The bottom line: there’s no benefit of semen retention for male fertility.
If you’re trying to conceive, experts recommend having sex every other day during the female partner’s fertile period to optimize chances of pregnant. Studies show that sex every day during the fertile window gave a couple a 25% chance of conceiving, while sex every other day gave them a 22%.
Learn more about how often to have sex when you’re trying to conceive.
You might reduce sperm count per ejaculation if you ejaculate multiple times a day. So you might want to temporarily avoid masturbation — and focus more on having sex — if you’re trying to conceive. And, there’s no reason to avoid masturbation before the fertile period. Regular ejaculation helps “clear out” the old sperm, which may be less fertile.
Learn more about masturbation and male fertility.
If you’re producing a semen sample for sperm analysis, sperm freezing, or IVF, we recommend abstaining from ejaculation for 2–5 days prior to get the best results.
Even if you have a low sperm count, long-term semen retention isn’t the answer.
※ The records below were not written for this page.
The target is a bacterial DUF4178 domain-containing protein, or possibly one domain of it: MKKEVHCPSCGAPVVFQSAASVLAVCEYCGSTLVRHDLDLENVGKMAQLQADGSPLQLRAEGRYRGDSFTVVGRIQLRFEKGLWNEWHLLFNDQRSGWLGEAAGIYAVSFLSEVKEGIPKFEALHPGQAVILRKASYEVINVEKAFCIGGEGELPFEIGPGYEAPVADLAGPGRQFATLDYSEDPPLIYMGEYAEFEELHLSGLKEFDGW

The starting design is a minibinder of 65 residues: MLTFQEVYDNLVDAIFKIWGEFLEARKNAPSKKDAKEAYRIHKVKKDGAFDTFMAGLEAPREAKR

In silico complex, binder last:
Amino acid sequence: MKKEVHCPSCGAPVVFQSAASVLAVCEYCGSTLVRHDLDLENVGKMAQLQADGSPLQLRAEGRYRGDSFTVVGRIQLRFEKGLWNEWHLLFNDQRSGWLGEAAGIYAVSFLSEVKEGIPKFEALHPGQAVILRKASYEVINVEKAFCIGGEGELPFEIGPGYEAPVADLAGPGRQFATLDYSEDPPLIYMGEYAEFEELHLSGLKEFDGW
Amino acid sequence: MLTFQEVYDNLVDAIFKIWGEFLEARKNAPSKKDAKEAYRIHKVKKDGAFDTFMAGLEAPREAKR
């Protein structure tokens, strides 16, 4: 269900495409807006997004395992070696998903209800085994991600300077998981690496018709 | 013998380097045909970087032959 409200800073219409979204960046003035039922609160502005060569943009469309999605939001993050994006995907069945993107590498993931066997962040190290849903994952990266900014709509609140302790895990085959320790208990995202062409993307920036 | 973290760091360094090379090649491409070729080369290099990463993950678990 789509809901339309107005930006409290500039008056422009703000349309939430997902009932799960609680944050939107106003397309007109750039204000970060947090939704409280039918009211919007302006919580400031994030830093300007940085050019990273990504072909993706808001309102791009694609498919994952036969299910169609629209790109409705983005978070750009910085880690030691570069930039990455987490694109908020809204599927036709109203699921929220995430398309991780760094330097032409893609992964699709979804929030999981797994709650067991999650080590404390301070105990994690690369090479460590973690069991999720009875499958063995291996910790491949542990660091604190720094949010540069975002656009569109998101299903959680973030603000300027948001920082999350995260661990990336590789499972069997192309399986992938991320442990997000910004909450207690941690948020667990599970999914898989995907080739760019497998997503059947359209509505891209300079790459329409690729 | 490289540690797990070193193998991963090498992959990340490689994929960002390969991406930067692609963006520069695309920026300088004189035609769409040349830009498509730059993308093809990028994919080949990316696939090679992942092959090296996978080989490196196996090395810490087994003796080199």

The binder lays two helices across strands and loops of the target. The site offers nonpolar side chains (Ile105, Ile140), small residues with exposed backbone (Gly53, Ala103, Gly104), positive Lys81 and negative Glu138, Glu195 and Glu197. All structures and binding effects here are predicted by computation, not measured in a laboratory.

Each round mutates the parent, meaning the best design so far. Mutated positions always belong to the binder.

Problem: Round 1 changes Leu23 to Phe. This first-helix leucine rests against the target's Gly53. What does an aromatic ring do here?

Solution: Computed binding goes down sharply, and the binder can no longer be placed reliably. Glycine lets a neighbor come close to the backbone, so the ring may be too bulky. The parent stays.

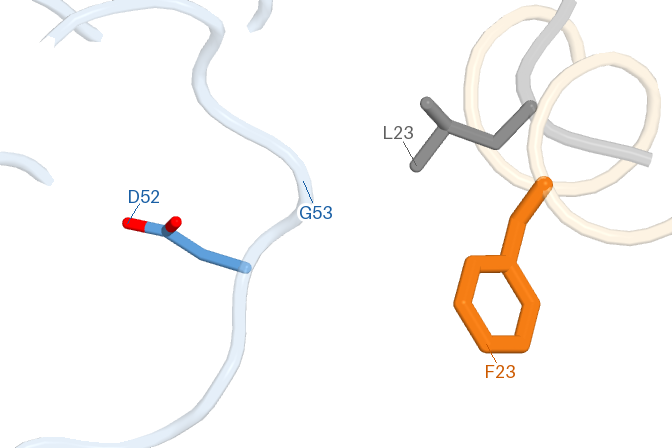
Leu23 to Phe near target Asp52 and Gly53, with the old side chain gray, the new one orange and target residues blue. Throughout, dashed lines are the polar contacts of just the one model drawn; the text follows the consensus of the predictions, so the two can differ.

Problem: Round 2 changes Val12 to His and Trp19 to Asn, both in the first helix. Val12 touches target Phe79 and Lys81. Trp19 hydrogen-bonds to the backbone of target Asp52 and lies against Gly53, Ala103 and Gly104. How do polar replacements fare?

Studies show that having sex once or even more per day can be beneficial when trying to conceive — despite a low sperm count.
A study of 576 men at an infertility clinic examined the semen analysis results of men ejaculating twice in a 1–4 hour period. Combining the two samples significantly increased the total sperm count and potentially the chance of conception. Other studies have had similar results for men with low sperm counts, finding that ejaculating twice in one hour can produce more motile sperm in the second ejaculation.
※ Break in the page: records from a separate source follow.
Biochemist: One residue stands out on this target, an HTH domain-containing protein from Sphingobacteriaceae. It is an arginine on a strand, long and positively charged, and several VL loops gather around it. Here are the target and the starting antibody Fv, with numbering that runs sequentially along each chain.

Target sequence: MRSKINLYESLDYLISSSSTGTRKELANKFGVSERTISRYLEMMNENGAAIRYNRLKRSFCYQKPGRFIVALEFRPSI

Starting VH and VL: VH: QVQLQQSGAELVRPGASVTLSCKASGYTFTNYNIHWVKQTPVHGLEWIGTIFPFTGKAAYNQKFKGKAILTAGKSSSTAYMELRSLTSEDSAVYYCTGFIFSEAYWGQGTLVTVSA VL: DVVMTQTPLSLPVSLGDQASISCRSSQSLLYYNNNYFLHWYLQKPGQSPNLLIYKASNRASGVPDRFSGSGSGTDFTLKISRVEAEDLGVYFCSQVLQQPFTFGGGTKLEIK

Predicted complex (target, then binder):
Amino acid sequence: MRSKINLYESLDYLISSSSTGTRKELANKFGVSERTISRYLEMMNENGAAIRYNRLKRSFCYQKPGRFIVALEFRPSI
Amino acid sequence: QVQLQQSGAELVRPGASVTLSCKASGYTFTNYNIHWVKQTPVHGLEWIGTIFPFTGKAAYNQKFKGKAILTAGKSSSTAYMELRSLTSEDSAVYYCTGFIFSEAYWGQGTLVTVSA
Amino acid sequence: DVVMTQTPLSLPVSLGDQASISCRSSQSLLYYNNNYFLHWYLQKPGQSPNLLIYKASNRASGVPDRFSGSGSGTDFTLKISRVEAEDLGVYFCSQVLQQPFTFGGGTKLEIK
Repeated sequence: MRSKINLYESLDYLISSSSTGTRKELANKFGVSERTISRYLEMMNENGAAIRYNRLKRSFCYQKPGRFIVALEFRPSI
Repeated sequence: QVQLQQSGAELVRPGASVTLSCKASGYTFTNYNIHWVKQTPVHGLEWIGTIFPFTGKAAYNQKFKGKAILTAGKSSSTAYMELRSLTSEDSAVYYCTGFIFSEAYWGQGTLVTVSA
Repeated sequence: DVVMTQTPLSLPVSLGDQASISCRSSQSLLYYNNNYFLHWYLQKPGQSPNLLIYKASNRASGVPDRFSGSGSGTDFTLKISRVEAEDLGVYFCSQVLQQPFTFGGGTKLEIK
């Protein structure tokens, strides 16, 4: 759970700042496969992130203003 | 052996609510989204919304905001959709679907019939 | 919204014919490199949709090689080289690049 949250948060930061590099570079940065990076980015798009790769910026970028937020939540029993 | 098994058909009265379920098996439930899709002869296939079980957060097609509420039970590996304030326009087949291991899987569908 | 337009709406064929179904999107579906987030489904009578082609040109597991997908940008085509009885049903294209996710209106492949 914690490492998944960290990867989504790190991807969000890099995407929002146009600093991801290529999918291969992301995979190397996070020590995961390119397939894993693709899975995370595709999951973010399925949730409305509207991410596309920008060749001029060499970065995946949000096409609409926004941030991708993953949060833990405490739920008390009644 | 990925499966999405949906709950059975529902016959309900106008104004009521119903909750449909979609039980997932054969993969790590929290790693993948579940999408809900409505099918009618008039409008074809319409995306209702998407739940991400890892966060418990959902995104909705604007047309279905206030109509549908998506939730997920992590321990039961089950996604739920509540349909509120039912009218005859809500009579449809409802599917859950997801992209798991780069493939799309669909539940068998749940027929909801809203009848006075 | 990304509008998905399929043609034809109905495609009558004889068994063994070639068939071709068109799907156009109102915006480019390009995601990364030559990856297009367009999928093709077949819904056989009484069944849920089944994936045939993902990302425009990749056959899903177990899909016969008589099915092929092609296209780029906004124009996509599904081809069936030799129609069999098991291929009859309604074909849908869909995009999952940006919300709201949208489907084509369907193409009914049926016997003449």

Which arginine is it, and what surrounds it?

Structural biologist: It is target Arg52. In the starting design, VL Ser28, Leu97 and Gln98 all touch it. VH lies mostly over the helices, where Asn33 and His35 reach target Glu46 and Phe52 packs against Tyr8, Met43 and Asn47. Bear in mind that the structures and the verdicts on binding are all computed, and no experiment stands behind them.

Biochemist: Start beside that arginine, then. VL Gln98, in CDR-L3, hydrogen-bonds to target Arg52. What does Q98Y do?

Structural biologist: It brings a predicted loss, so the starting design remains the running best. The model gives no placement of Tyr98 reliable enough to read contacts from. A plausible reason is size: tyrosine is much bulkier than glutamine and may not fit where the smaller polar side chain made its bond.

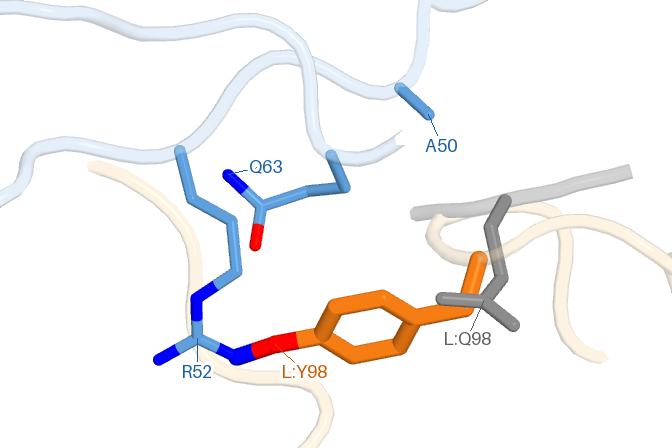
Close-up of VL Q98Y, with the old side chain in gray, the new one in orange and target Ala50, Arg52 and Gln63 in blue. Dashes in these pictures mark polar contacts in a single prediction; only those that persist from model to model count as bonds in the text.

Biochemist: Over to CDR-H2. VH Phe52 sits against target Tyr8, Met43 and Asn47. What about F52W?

Another common question is whether ejaculation, masturbation, or sex affects your testosterone levels. One small study found an increase in testosterone after a week of abstinence. A second study found that, while testosterone levels were higher following a 3-week period of abstinence, levels weren’t changed after the subjects masturbated to ejaculation.
Another study compared testosterone levels between men who participated in sex and men who just observed sex. For both groups, testosterone levels rose during arousal, but it increased significantly more (72% vs. 11%) for those who actually engaged in sexual activity. A third small study of 4 heterosexual couples found that testosterone levels were higher following sexual activity than on evenings where the couple didn’t have sex.
In general, masturbation, sex, or ejaculation doesn’t have a long-term impact on testosterone levels. Any correlation found between abstinence and testosterone levels is a short-term effect.
As you can see, research is limited and results are mixed. There’s no robust evidence to suggest that how often you ejaculate can affect your testosterone levels, or that semen retention is an effective response to low testosterone levels.
There may not be any benefits to semen retention, but there are benefits to regular ejaculation. Here are five benefits of ejaculation, whether through masturbation or sex:
Some people have reported, anecdotally, that avoiding ejaculation benefits their mental health or clarity, makes them feel more spiritually connected, or improves their enjoyment of sex. All of these benefits are personal, and if semen retention has become an important part of your mental health practices, by all means — do what works best for you.
But is there good science to support the health benefits of semen retention?
Not really. Semen retention may be a personal or spiritual practice, but there are no real medical benefits to not ejaculating. A healthy relationship to masturbation, sex, and ejaculation is overall beneficial.
(The key word: a healthy relationship. If your desire to masturbate, watch porn, or have sex starts to feel compulsive or overwhelming, you might be experiencing an addiction — and you may want to seek out professional help.)
Bottom line? You do you — it’s good for you.